TASK INSTRUCTIONS -
Take the entries below and reproduce exactly the portion that begins at the line containing "## F47K + F49Y" and ends at the line containing "Ile50, on helix", keeping both ends, dropping pictures, and adding nothing else.

START SUPPLIED MATERIAL

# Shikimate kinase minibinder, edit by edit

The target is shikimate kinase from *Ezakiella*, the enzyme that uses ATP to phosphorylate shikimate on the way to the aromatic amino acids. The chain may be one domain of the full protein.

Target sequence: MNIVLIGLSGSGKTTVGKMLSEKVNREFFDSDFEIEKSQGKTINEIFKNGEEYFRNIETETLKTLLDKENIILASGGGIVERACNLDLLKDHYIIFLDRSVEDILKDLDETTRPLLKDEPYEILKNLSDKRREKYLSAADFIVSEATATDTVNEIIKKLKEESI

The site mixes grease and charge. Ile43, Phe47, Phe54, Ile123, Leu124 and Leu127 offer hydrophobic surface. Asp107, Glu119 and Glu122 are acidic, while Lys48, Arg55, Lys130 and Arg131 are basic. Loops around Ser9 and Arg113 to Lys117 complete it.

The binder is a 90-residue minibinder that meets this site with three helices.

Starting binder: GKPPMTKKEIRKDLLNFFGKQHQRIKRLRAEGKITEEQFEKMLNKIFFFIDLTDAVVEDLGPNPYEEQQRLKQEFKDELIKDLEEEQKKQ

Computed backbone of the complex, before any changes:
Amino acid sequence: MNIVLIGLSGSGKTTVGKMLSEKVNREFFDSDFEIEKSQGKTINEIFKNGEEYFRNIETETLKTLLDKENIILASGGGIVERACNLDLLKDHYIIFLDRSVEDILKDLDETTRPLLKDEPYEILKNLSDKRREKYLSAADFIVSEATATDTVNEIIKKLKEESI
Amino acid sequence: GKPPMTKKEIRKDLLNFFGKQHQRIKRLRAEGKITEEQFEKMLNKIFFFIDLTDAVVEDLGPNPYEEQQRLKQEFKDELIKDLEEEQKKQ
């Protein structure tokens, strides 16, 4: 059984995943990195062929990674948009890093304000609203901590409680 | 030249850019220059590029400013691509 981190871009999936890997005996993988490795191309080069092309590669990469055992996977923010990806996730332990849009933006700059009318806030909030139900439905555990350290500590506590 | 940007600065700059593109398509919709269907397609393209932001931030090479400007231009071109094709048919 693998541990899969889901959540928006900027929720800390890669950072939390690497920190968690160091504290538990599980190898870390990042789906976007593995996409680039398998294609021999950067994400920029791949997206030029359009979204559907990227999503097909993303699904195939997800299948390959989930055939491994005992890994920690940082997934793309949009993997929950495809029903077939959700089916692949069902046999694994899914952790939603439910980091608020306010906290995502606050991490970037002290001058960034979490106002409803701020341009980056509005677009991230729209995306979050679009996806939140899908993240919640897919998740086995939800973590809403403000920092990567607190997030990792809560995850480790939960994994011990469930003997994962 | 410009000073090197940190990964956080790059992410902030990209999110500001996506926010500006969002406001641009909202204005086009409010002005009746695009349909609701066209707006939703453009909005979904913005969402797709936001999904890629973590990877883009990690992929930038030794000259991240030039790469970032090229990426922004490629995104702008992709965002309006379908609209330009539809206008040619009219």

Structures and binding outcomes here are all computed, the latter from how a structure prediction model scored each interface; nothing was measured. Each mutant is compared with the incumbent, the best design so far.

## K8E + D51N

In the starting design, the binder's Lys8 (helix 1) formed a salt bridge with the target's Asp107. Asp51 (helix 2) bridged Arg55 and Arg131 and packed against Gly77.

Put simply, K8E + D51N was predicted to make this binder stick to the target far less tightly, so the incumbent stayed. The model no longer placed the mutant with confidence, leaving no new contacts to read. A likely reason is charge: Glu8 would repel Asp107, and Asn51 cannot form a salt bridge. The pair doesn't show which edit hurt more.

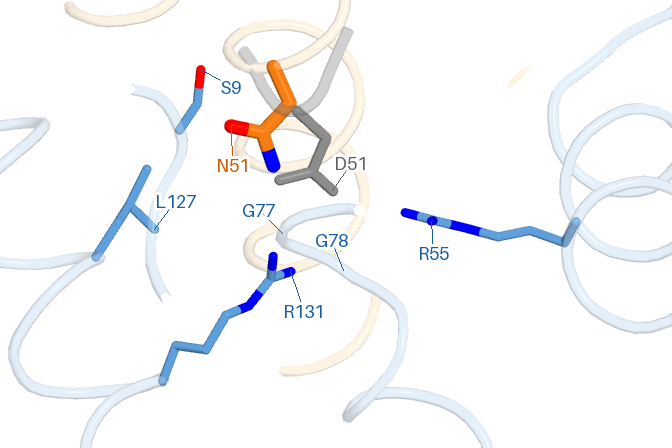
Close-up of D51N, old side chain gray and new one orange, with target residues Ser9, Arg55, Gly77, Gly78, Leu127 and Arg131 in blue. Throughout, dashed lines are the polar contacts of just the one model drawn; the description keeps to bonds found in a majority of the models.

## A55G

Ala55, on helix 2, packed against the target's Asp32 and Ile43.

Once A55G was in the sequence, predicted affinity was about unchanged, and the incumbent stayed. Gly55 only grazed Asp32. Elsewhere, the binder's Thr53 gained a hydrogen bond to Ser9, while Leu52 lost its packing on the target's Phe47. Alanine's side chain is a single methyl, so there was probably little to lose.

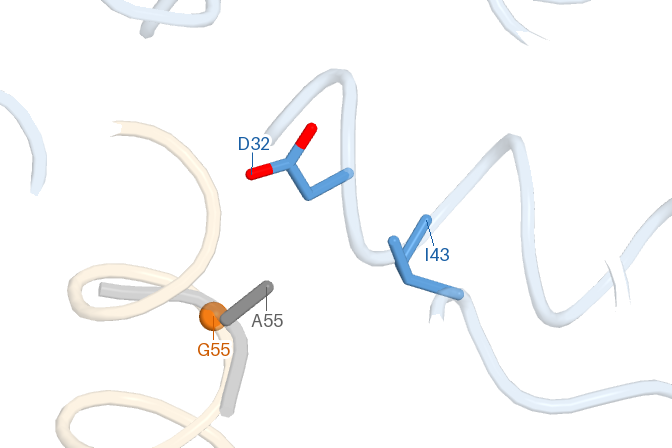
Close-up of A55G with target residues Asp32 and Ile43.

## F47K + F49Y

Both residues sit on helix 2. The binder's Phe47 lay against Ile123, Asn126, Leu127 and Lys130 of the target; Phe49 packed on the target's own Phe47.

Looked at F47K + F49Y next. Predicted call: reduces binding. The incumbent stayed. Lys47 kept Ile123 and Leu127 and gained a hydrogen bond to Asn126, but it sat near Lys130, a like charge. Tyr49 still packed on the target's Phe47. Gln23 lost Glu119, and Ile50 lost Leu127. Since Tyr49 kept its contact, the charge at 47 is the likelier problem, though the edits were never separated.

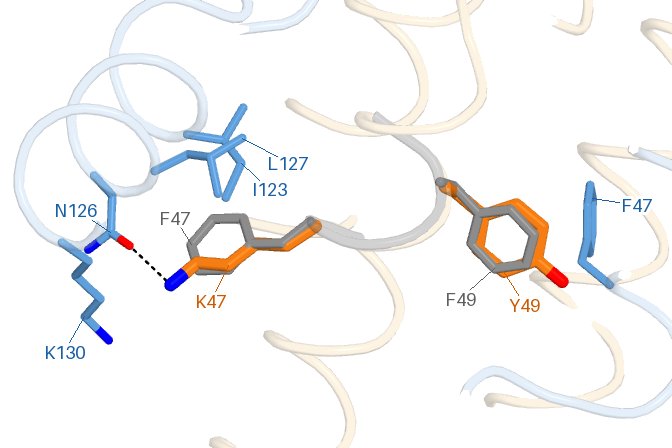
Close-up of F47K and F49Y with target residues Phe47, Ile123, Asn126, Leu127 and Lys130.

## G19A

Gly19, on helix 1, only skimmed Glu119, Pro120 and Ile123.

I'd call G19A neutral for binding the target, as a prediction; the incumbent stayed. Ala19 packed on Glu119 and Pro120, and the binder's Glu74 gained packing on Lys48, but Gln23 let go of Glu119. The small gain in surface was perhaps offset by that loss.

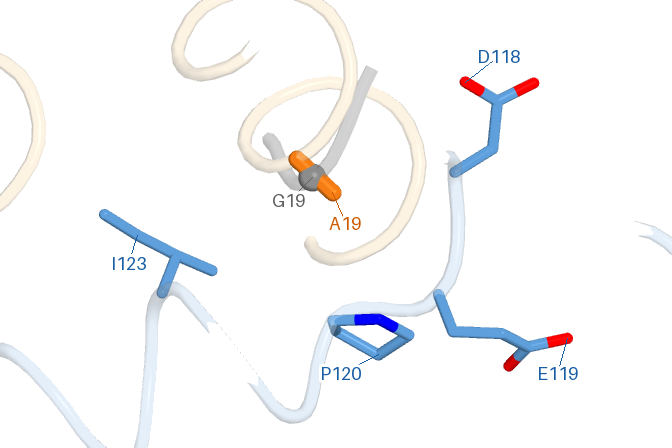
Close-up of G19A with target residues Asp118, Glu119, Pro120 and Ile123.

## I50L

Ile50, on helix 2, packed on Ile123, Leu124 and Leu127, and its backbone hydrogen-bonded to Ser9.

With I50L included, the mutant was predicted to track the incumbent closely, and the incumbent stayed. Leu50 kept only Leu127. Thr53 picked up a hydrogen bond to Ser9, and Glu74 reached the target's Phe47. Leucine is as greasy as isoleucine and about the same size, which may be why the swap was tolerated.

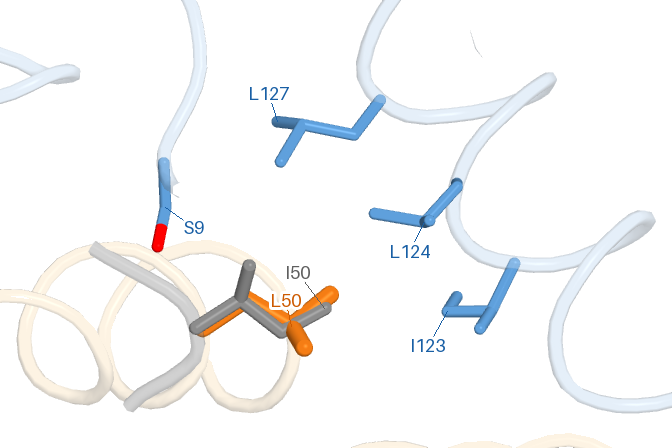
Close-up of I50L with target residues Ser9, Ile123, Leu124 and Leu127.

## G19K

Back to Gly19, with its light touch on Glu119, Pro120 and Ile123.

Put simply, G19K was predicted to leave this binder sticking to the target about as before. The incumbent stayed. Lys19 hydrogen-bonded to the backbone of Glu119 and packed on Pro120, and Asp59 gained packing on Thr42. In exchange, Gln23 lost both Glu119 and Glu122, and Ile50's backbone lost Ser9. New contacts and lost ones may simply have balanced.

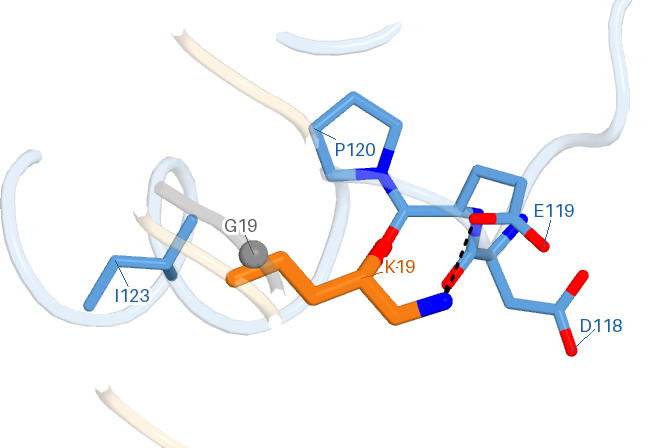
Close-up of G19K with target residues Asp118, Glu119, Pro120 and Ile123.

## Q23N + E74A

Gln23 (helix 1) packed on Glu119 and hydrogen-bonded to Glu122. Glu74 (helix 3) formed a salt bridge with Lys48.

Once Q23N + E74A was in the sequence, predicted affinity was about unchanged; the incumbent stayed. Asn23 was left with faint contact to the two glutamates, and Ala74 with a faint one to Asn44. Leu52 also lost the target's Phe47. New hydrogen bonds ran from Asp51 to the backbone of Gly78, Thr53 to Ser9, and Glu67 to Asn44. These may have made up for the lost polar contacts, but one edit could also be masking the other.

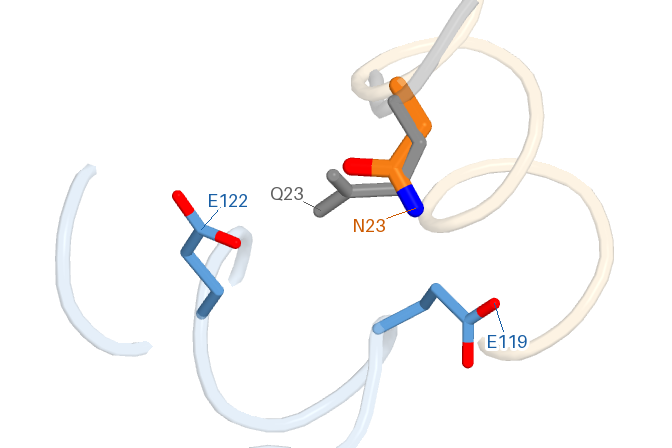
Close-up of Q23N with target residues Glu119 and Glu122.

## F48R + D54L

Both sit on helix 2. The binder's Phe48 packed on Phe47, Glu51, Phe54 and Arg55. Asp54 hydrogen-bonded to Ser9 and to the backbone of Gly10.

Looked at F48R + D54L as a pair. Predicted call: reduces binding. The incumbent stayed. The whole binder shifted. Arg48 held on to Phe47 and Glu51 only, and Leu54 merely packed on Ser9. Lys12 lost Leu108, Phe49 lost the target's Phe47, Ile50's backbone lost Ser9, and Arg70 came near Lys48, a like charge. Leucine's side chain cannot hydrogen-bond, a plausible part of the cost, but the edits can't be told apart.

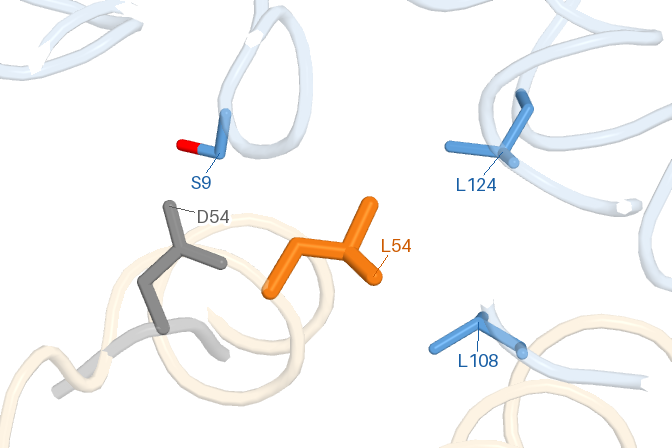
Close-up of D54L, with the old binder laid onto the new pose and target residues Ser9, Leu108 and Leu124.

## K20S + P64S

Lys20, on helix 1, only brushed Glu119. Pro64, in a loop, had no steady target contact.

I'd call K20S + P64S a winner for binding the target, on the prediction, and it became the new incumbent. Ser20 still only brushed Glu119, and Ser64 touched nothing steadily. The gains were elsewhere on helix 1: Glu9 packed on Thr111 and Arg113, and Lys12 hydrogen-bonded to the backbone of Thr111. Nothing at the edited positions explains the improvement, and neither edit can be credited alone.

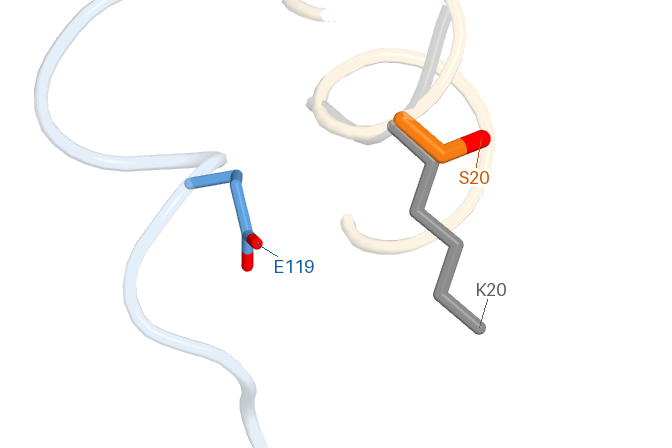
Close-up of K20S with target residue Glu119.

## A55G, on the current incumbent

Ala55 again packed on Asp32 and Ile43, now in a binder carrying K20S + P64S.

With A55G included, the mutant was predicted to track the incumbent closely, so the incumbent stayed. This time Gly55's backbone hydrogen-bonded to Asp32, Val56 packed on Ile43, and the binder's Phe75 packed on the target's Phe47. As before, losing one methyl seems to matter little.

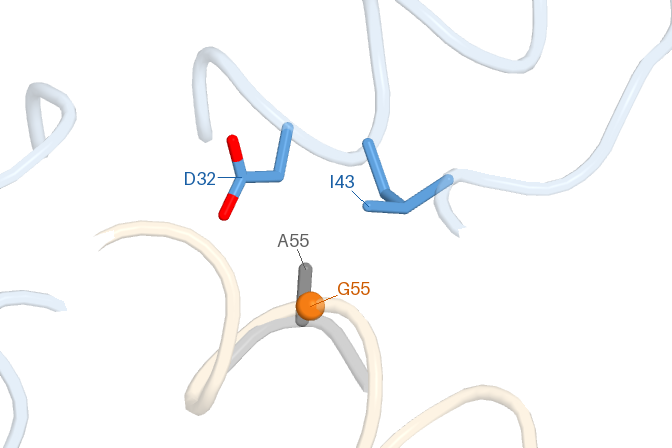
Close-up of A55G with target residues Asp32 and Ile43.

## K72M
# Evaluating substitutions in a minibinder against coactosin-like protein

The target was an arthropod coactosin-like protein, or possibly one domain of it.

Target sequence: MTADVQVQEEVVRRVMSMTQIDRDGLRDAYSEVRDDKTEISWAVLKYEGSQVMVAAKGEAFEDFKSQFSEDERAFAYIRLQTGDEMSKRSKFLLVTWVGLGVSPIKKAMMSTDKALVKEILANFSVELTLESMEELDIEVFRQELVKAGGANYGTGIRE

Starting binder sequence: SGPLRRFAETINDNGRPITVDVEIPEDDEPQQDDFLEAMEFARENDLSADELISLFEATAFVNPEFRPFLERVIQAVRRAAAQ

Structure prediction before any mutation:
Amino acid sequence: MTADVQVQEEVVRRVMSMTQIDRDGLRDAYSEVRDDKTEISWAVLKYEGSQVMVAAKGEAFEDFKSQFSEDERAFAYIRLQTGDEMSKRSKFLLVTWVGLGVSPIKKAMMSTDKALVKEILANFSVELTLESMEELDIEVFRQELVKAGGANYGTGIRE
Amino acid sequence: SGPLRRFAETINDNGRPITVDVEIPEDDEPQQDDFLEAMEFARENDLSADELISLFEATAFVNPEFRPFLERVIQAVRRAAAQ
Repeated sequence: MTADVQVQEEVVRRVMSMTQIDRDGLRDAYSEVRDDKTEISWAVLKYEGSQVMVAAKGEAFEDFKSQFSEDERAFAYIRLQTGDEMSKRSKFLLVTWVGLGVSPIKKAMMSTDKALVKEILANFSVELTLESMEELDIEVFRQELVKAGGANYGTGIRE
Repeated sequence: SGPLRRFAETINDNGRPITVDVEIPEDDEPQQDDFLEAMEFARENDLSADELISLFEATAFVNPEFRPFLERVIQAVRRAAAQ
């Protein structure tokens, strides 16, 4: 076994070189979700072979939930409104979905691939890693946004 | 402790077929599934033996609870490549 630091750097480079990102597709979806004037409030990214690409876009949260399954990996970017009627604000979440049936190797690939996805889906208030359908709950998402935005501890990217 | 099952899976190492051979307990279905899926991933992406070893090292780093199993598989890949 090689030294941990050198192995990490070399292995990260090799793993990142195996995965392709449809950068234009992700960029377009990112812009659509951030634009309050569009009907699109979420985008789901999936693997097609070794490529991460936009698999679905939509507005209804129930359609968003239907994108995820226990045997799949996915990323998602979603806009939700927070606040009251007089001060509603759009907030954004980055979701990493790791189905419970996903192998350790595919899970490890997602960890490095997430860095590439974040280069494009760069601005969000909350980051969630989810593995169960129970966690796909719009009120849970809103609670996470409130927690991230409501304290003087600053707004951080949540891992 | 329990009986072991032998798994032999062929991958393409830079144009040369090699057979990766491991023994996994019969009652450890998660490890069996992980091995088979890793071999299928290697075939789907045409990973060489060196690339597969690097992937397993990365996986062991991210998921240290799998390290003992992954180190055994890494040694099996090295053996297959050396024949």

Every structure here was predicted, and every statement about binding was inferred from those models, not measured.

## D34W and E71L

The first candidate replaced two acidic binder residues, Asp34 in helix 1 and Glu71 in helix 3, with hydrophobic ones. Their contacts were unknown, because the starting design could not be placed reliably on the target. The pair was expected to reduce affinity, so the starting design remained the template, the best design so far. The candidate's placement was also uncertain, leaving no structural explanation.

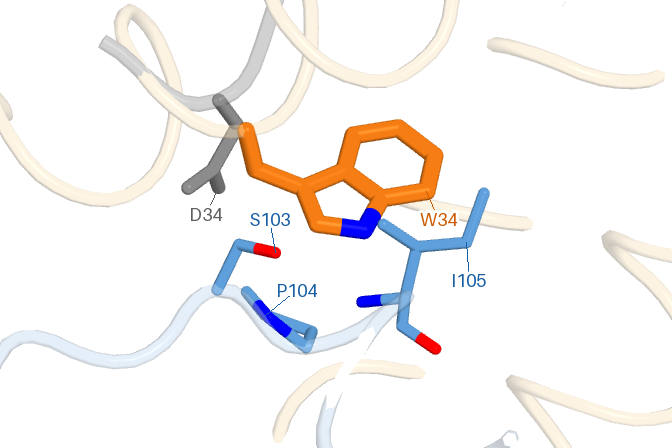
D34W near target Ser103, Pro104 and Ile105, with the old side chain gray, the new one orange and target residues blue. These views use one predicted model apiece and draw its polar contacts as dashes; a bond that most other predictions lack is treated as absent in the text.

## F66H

END SUPPLIED MATERIAL

COMPLETED EXERCISE -
## F47K + F49Y

Both residues sit on helix 2. The binder's Phe47 lay against Ile123, Asn126, Leu127 and Lys130 of the target; Phe49 packed on the target's own Phe47.

Looked at F47K + F49Y next. Predicted call: reduces binding. The incumbent stayed. Lys47 kept Ile123 and Leu127 and gained a hydrogen bond to Asn126, but it sat near Lys130, a like charge. Tyr49 still packed on the target's Phe47. Gln23 lost Glu119, and Ile50 lost Leu127. Since Tyr49 kept its contact, the charge at 47 is the likelier problem, though the edits were never separated.

Close-up of F47K and F49Y with target residues Phe47, Ile123, Asn126, Leu127 and Lys130.

## G19A

Gly19, on helix 1, only skimmed Glu119, Pro120 and Ile123.

I'd call G19A neutral for binding the target, as a prediction; the incumbent stayed. Ala19 packed on Glu119 and Pro120, and the binder's Glu74 gained packing on Lys48, but Gln23 let go of Glu119. The small gain in surface was perhaps offset by that loss.

Close-up of G19A with target residues Asp118, Glu119, Pro120 and Ile123.

## I50L

Ile50, on helix 2, packed on Ile123, Leu124 and Leu127, and its backbone hydrogen-bonded to Ser9.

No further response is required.